Pytanie jak dokładny jest pomiar z lewej nogi? Co wtedy gdy mamy duże dysproporcje? Warto to zbadać wcześniej, chociaż producent zapewnia, że w 99% przypadków urządzenie się sprawdzi. Jednak jeśli trenujemy samodzielnie z pomiarem mocy nie ma to aż tak istotnego znaczenia – w końcu porównujemy się sami ze sobą na tym samym urządzeniu. Co innego gdy chcemy się porównać z innymi – wtedy wysoka dokładność np. SRM 1% czy PowerTap 1,5% się przyda. Co ciekawe nowe pedały Garmin Vector też chwali się dokładnością rzędu 2%, tyle samo co Stages Cycling. Niezależne testy w amerykańskich magazynach potwierdzają wysoką dokładność miernika mocy Stages Cycling. A dodatkowo producent ciągle pracuje nad oprogramowaniem (firmware) w mierniku, które można samodzielnie aktualizować poprzez urządzenie z Bluetooth Smart i iOS (iPhone, iPad), co przyczynia się do poprawy dokładności i nowych funkcji.

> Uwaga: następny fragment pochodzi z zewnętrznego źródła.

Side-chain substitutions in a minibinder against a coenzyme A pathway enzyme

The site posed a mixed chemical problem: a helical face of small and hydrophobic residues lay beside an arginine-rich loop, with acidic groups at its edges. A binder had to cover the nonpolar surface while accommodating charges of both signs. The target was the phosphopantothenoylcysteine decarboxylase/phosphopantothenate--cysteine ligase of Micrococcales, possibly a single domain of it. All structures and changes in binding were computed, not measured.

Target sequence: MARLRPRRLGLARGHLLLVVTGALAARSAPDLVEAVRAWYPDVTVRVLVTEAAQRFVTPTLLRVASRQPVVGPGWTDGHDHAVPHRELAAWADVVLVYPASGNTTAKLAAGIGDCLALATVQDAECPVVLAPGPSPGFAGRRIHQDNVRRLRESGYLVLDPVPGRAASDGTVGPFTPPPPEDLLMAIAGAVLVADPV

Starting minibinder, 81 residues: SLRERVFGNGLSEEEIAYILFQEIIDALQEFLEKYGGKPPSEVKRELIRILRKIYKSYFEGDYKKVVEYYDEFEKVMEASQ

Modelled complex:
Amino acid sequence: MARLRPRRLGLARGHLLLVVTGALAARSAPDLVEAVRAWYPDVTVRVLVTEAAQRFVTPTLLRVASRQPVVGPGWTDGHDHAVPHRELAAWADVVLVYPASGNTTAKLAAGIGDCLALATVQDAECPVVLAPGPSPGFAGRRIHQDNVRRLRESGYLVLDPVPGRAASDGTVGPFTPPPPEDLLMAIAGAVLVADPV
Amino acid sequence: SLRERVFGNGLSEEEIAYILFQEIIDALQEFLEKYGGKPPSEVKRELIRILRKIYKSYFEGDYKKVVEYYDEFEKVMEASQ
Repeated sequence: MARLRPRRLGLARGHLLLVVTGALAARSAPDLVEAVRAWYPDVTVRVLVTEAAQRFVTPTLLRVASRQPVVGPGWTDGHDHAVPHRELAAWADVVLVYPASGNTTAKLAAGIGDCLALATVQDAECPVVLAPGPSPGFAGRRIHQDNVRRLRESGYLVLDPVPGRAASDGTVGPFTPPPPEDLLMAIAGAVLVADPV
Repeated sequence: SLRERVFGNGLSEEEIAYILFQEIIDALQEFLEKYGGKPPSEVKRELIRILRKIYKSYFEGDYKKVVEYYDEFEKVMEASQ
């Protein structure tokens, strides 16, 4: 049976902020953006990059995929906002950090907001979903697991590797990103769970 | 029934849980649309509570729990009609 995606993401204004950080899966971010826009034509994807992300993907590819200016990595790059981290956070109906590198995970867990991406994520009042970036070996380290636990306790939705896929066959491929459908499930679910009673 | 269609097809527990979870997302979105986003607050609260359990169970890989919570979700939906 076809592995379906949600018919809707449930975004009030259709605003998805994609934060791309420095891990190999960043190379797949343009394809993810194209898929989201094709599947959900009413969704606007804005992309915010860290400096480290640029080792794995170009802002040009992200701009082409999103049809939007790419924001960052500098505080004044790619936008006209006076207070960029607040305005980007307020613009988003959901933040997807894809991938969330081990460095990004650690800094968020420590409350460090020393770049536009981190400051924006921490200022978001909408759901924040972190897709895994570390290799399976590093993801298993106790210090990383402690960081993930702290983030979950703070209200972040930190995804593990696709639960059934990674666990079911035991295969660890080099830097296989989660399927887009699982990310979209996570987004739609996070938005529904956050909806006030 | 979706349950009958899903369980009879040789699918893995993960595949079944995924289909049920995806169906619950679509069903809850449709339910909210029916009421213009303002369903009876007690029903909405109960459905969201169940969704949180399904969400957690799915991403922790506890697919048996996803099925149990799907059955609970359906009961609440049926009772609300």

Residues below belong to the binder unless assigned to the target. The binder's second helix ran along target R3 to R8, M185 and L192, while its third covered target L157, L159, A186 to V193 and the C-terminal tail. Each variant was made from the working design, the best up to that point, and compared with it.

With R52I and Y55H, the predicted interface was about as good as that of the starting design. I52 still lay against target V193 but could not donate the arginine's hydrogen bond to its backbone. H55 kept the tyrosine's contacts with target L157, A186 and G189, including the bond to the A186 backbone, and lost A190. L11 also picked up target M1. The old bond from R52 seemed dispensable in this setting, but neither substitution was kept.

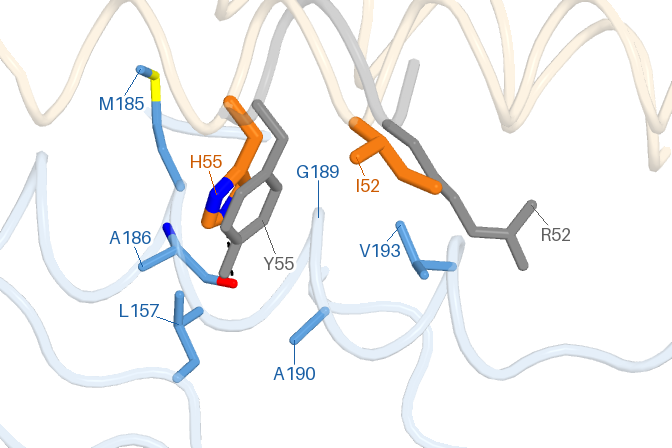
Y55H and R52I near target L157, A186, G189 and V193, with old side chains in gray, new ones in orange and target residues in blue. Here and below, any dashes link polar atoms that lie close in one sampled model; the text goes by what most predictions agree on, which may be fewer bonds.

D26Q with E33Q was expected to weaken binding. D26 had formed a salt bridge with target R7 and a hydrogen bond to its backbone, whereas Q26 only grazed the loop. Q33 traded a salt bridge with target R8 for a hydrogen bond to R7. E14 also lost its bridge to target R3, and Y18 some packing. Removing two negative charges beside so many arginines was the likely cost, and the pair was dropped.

Pomiar mocy możemy kupić już teraz w sklepie internetowym http://www.stagescycling.eu/shop/
Dystrybucja poprzez internet pozwala obniżyć koszty. Wysyłka z Niemiec. Część modeli jest już dostępna. Pełna oferta ma być pokryta końcem stycznia 2014. Na terenie Wielkiej Brytanii i Irlandii sprzedaż prowadzi wyłącznie firma Saddleback LTD. Czekamy z niecierpliwością, aż produkt dotrze do Polski!